A safari in Africa would be nice, and achievable too,
perhaps. We made friends with someone in
Trinidad who was from Johannesburg, and we keep in touch and often talk about
visiting them, but work and schools and cost have made it impossible so
far. But we could do it, with a little
luck, and quite soon.
A return to Trini would be good too, to catch up with my
mate Phil and his missus Chrissie, whose wedding was a highlight of our time
there four years ago (so long!). Bake ‘n’

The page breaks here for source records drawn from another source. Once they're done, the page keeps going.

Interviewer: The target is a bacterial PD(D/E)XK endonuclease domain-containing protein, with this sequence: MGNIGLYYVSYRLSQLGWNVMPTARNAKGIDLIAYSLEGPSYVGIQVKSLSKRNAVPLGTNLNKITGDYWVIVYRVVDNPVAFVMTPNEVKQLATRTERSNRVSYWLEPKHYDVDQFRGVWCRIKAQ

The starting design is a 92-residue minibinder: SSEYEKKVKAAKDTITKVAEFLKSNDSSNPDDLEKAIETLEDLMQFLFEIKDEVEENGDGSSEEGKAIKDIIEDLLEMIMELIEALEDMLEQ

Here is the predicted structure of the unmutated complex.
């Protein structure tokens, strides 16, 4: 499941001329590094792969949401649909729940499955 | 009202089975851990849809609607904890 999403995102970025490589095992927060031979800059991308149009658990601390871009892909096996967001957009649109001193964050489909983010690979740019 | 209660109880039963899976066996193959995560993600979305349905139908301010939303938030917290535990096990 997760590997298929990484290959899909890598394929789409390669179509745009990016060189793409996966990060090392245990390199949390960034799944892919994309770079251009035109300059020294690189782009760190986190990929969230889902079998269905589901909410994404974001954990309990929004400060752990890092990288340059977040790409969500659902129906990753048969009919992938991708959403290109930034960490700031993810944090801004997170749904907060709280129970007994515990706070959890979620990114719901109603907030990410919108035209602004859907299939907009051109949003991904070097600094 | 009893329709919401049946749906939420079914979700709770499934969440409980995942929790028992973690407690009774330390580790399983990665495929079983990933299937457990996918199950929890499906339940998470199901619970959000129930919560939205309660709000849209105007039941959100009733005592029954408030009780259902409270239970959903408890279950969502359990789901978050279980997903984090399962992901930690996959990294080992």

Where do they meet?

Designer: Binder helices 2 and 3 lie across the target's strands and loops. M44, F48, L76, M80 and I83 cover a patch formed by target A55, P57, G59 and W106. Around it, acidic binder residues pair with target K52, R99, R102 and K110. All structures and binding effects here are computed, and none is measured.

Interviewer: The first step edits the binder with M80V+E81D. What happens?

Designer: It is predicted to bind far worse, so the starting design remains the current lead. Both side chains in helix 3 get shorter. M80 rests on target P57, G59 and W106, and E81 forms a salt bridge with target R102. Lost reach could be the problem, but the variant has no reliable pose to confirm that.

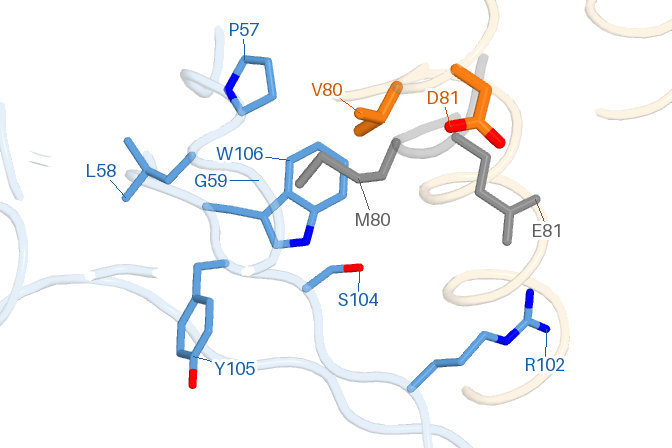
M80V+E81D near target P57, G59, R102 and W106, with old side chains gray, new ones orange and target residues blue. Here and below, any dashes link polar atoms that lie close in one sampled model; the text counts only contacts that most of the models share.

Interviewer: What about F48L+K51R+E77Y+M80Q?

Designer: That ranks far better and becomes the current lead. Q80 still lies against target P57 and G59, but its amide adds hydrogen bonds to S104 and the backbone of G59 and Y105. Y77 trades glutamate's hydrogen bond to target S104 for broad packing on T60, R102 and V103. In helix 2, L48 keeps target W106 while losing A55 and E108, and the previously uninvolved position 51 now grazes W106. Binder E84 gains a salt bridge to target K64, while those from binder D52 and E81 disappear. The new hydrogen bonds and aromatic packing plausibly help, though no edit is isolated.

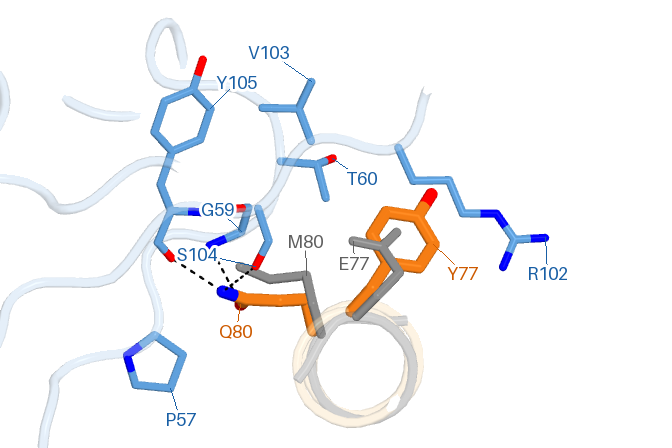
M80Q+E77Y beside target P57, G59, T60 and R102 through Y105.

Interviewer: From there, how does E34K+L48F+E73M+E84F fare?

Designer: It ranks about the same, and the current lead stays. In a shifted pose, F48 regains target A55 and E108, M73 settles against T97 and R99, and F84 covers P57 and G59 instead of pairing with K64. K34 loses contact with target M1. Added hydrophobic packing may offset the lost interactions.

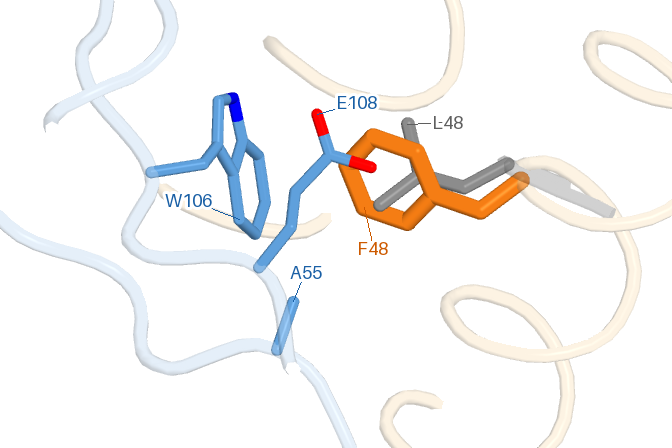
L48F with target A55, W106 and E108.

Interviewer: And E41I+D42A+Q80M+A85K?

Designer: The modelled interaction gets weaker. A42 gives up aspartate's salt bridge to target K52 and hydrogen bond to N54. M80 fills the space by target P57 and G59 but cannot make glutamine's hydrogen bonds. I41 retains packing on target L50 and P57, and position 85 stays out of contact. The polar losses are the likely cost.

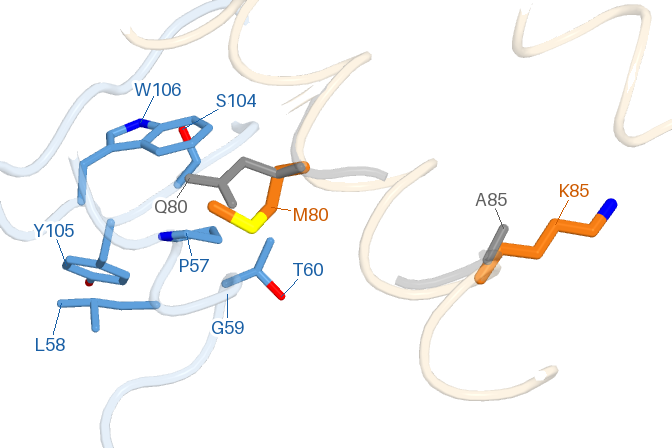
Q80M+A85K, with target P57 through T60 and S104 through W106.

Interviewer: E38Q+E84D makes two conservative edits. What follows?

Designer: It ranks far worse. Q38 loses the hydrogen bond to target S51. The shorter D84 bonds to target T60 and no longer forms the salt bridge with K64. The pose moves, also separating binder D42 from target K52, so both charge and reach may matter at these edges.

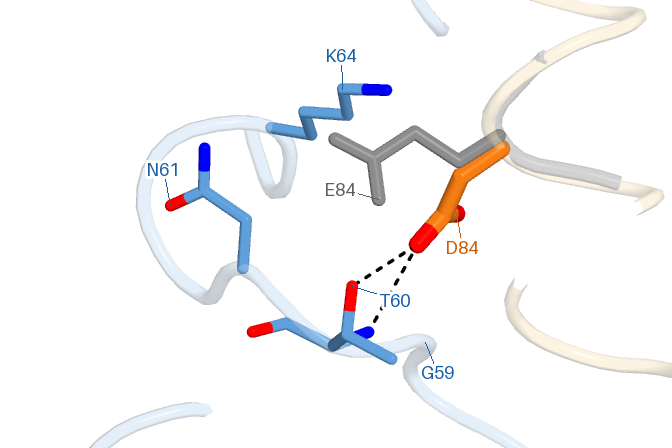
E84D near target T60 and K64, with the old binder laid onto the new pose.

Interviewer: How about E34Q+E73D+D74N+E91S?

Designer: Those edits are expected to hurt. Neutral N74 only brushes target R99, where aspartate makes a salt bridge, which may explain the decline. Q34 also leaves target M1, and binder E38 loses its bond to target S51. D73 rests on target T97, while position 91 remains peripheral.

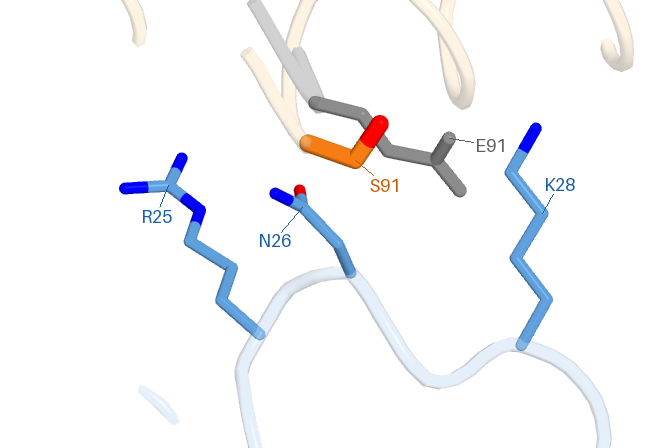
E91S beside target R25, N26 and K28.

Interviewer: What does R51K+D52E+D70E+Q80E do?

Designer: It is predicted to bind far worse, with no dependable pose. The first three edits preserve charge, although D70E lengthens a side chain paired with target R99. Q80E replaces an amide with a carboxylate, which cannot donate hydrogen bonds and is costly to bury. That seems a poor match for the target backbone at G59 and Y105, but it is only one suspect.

shark on Maraccas Beach in the summer sun, with a chill box full of Carib beer
has its attractions as well.
I’d like to see more of Italy. I spent a couple of months in Rome, working
in the Vatican, some years ago, but it was winter, wet and cold, so a trip in
better climes would be enjoyable. Then
Tuscany, avoiding Tony Blair and assorted wannabe and neverwillbe celebs as
much as possible, and a drive down the spine of the country on some of those
wonderful roads so beloved of the Top
Gear team.
So I have a bit to do, to satisfy that little lot. No doubt there will be other ideas and plans
come along in the fullness of time, but these will do as a starting point. If I manage even half of them I will be a
happy man, and will have stuff to write about on here for years to come. I’m very conscious that the nature of this
blog has changed over the time I’ve been writing it – it’s less a travelogue nowadays
and more of an opinion piece. That’s
partly because there has been so much going on in the world that I’ve had an
opinion on, and partly because, over the last couple of years anyway, the
travel has tailed off a bit.
But hopefully I’ll have some new destinations coming up over
the rest of this year – watch this space.